Я оторвала взгляд от пола и посмотрела на него. Зеленые глаза с коричневыми крапинками были точно осенняя листва. Он и сам, с русыми волосами и бледной кожей, с мудрым взглядом, прячущим слишком большой жизненный опыт для двадцати восьми лет, был человеком осени.
— Dixi. Ну что? Поехали?
И мы вышли на темный пустынный двор. Ночь была беззвездная, один лишь огромный глаз луны сиял, точно линза телескопа. Профессор вручил мне шлем и помог его застегнуть, а когда я взобралась на мотоцикл, завел мотор.
— Можешь держаться за порочни сбоку или, если тебе удобнее, обними меня, — подсказал он.

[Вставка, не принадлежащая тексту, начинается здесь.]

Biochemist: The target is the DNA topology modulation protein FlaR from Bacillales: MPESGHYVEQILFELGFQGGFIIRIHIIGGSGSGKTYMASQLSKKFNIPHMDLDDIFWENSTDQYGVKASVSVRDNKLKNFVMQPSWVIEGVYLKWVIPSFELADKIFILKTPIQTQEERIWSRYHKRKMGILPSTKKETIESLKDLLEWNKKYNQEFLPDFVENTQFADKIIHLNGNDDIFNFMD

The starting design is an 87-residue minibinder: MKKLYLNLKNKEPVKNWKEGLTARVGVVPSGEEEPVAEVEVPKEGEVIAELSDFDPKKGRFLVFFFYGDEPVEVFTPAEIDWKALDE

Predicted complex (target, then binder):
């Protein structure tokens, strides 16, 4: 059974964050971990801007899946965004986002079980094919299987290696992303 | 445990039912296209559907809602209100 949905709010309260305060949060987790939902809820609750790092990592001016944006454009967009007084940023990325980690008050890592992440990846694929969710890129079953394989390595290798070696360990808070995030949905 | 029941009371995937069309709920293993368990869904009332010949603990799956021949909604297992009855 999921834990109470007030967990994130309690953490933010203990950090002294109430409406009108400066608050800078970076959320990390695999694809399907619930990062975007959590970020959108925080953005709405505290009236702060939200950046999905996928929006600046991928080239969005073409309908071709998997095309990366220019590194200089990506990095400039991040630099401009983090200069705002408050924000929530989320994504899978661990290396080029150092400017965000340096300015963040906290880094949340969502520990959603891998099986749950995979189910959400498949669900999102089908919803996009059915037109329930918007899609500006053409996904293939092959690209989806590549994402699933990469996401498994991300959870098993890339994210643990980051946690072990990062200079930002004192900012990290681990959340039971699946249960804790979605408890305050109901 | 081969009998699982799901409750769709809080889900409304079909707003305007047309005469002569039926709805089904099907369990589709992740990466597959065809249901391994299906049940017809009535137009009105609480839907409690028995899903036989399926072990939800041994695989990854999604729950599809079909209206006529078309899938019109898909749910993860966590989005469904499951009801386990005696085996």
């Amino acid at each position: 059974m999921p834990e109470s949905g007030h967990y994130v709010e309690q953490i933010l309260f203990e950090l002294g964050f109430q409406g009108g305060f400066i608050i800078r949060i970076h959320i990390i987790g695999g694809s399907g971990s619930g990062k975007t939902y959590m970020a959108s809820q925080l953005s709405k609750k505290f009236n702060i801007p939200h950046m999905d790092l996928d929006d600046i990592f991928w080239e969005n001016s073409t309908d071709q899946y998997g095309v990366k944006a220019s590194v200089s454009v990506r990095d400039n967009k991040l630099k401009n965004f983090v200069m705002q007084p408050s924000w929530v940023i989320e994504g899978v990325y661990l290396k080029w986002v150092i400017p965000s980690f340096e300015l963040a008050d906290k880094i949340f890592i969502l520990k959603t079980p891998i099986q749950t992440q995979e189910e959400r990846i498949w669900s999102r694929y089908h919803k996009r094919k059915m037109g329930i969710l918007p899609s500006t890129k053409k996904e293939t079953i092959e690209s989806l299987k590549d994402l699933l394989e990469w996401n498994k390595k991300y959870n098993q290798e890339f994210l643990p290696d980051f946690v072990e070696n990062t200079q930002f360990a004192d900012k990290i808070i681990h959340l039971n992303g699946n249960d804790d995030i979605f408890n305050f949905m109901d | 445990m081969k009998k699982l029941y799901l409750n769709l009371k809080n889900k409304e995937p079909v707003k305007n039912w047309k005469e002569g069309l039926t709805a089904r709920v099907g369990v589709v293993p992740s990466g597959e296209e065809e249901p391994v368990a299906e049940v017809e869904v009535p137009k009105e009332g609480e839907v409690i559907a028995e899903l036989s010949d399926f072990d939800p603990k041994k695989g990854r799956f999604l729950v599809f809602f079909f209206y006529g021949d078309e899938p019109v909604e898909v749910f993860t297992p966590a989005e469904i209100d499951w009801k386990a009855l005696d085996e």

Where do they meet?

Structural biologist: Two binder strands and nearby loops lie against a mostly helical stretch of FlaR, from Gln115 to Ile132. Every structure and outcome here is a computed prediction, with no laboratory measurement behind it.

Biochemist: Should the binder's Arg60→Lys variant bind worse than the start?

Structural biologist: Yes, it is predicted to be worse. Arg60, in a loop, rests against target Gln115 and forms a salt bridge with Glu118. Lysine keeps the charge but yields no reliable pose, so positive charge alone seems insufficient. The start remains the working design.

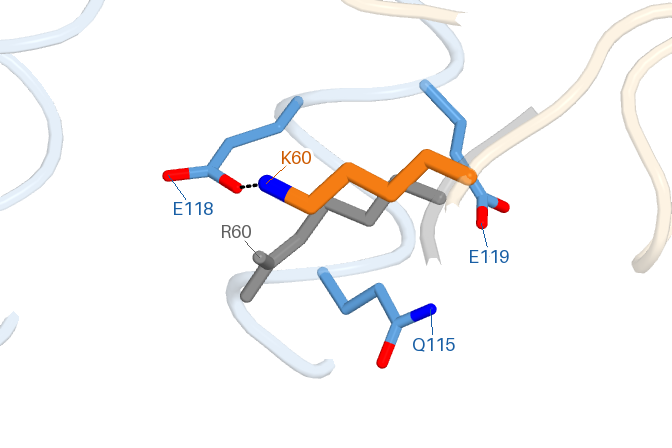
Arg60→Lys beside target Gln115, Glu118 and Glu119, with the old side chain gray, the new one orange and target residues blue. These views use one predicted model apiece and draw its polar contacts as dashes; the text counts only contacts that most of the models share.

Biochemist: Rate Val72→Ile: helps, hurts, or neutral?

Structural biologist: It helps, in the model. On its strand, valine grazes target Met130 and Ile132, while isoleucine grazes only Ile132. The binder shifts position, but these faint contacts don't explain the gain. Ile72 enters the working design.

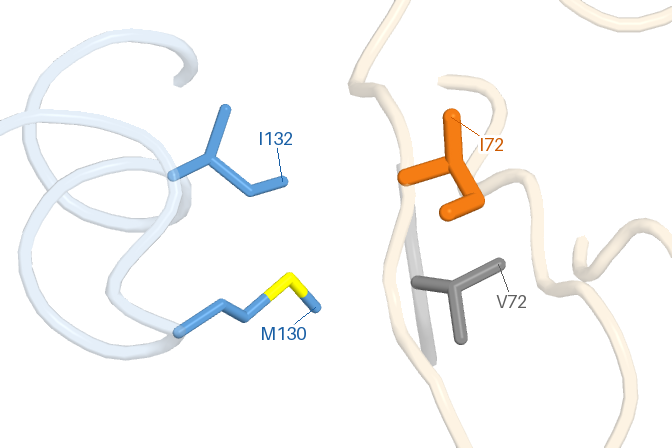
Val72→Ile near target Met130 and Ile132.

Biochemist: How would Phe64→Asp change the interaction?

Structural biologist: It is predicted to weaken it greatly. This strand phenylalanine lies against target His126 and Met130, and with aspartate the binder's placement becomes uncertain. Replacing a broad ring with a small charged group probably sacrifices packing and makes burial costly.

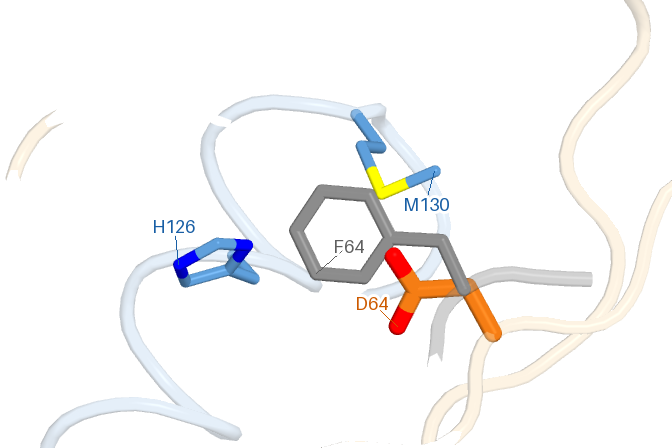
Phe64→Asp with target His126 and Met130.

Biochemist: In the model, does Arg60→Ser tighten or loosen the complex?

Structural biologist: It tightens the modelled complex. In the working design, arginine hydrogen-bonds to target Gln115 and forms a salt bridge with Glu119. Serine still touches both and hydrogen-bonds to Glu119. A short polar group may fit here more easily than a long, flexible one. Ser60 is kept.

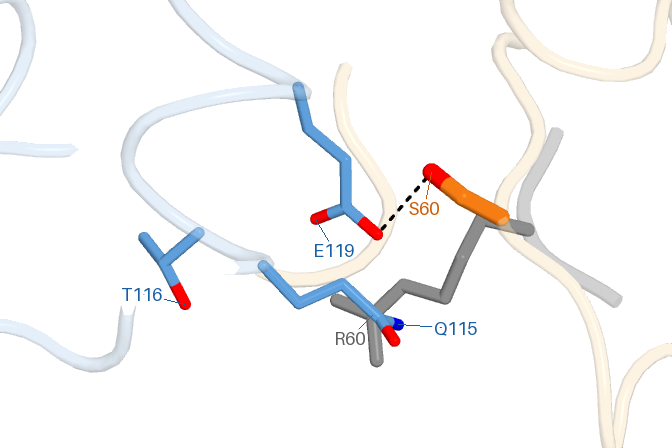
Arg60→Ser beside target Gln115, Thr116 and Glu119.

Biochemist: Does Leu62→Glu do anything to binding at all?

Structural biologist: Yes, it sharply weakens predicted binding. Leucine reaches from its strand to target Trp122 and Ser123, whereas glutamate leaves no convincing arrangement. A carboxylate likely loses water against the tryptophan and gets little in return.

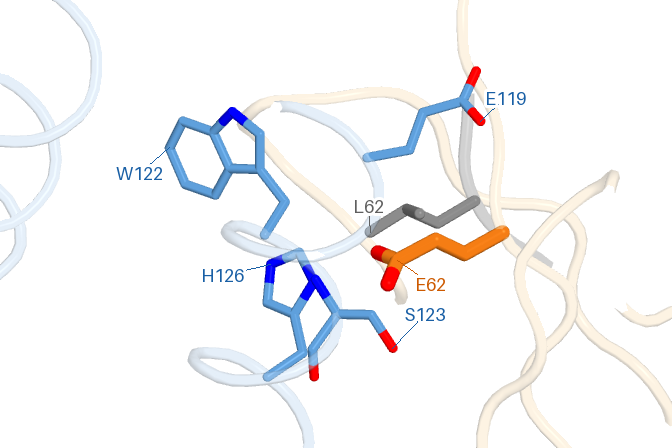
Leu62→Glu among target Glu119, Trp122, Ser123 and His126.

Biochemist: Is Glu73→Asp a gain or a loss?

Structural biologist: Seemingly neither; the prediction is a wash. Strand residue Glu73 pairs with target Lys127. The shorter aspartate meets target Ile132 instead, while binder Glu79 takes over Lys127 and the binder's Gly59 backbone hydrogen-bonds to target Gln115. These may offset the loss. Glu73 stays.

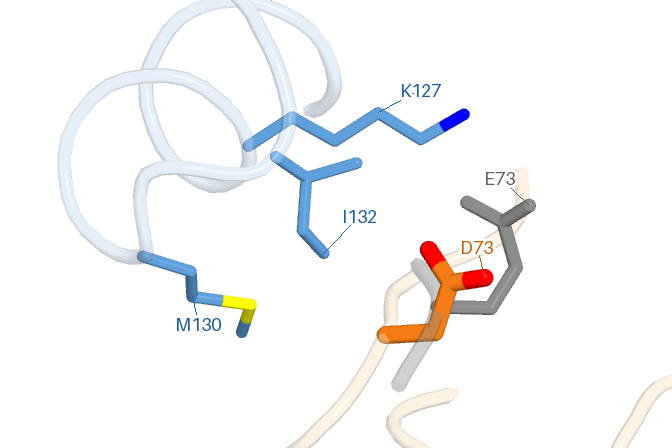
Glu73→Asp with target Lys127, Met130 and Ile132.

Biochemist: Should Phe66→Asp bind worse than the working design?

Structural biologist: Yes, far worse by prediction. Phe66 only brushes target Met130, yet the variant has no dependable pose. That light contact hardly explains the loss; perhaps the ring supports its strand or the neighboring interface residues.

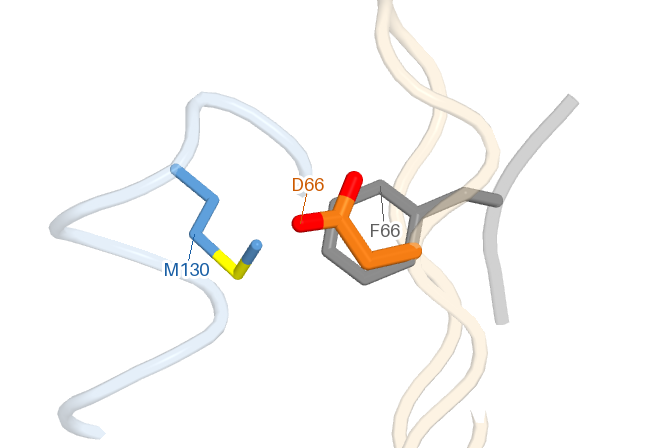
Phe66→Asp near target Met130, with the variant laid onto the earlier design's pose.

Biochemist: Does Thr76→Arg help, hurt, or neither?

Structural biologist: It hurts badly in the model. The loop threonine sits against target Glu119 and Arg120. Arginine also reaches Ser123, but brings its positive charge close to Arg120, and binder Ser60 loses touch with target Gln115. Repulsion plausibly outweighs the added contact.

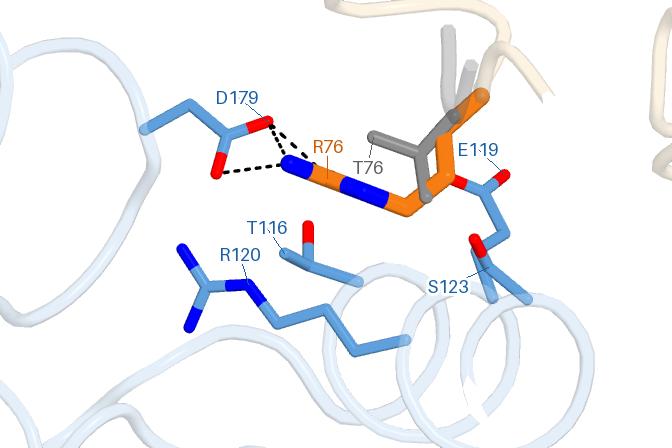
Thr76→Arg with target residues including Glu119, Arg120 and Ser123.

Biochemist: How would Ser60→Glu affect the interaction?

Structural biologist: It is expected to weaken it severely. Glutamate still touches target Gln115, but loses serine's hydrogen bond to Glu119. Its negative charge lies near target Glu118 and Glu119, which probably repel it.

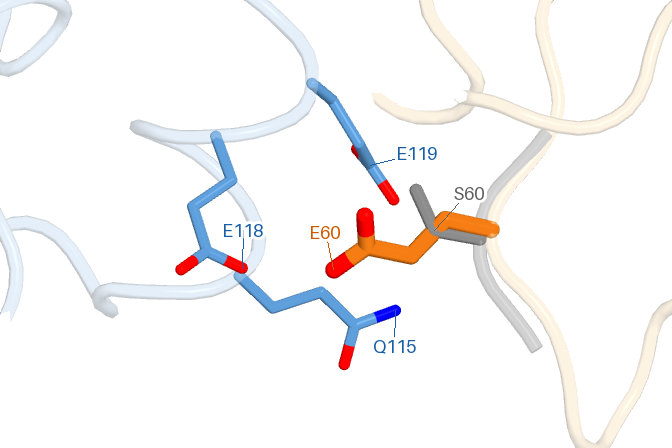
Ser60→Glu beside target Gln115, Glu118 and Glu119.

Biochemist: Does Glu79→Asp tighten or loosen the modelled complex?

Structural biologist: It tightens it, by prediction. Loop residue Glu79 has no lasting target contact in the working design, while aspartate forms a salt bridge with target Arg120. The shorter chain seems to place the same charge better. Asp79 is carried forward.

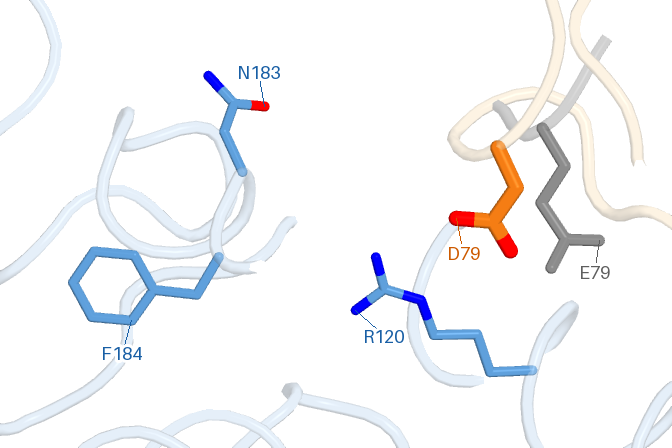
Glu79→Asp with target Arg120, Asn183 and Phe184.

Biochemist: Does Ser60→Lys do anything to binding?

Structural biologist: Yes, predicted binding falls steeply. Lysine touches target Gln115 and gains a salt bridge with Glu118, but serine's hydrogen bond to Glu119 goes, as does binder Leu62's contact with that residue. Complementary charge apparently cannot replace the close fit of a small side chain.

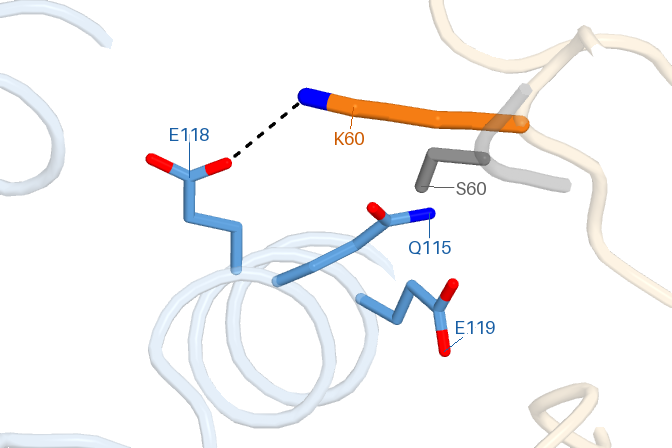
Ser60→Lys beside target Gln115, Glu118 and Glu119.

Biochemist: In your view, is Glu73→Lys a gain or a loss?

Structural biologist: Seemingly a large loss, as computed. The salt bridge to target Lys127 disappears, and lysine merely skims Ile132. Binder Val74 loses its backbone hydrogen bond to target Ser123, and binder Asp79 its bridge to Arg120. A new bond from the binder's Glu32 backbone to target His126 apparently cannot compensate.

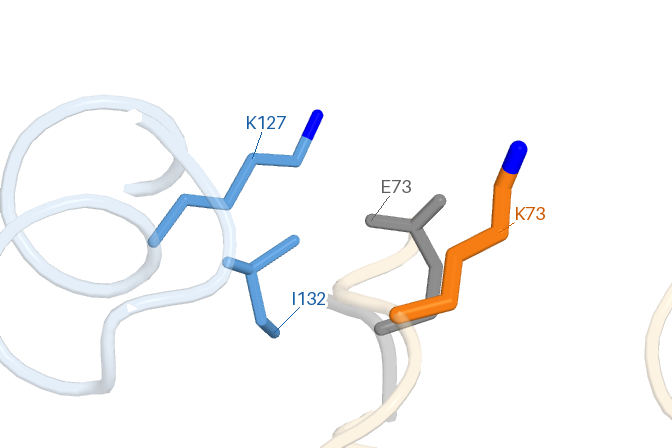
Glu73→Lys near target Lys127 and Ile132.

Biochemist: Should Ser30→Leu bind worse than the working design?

Я обхватила его широкую спину, ощущая под пальцами теплый твид пиджака. Впервые он был так близко, что я чувствовала его запах: едва уловимый сладковатый аромат лосьона после бритья и свежеотглаженной рубашки.
Грохоча мы неслись по мощеным булыжником улицам, ветер бил мне в лицо, сердце замирало на спусках, а я могла думать лишь о том, что мои руки сжимают его крепкий торс; и мне даже казалось, я чувствовала, как бьется его сердце.

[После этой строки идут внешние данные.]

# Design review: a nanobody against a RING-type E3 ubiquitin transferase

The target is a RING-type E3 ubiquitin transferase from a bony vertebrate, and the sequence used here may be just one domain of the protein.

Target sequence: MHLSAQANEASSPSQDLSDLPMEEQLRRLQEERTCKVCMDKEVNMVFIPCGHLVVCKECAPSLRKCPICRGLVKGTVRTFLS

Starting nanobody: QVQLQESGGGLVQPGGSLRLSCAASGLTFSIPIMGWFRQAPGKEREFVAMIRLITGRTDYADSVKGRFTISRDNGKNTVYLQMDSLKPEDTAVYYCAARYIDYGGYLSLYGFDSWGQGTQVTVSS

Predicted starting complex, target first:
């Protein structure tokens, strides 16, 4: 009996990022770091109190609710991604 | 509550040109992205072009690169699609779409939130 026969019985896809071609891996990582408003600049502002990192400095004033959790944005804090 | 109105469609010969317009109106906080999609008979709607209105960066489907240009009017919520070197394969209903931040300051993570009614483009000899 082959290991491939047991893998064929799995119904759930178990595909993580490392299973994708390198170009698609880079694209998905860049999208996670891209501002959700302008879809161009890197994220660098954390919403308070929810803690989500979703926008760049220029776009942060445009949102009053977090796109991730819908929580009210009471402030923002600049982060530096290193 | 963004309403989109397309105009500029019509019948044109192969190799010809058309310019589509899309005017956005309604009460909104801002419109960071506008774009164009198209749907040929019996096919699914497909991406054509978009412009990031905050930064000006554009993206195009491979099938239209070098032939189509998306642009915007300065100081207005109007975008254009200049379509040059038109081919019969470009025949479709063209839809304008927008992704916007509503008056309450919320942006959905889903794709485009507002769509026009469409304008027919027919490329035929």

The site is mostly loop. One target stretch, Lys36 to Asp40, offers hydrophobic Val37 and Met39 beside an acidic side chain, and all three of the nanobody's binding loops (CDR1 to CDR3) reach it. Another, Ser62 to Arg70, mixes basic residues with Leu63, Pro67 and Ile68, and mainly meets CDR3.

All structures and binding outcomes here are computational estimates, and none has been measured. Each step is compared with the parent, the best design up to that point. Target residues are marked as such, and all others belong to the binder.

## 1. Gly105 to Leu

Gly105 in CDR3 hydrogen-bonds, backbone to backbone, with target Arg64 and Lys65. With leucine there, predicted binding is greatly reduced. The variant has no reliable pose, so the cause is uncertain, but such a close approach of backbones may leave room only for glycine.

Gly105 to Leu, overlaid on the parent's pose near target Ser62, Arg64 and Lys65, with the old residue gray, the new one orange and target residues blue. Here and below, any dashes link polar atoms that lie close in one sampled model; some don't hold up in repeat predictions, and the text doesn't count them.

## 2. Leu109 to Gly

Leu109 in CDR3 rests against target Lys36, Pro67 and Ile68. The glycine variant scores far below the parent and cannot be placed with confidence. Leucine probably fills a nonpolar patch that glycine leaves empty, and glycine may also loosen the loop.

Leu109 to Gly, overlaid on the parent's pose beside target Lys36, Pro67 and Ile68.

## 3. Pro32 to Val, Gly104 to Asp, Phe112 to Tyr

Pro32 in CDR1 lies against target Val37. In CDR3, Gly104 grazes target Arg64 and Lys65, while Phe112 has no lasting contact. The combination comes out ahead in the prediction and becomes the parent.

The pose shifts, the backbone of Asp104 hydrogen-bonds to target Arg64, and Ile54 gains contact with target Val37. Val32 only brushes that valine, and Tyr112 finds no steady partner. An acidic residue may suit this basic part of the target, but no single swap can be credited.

Он улыбался мне, когда мы прощались, его щеки разрумянились от быстрой езды, и в тот момент он вдруг из далекого и недосягаемого стал таким дружески близким, что я с трудом поборола желание поцеловать его в щеку. Хотелось вприпрыжку бежать по лестнице и кричать во все горло. Завтра мне предстоял ранний подъем, а сна опять не было ни в одном глазу. Я знала, что, поднявшись к себе, рухну на кровать и буду до утра фантазировать о тех скупых десяти минутах, что мы провели наедине в студии, и о короткой поездке на мотоцикле, когда я могла чувствовать его запах. Я знала, что такие фантазии непременно закончатся вкусом его губ, знала, что завтра реальность и мечты так перемешаются, что одно от другого будет уже не отделить, знала, что дорога, которую я избрала, идет в никуда, но моя болезнь прогрессировала и было слишком поздно сопротивляться.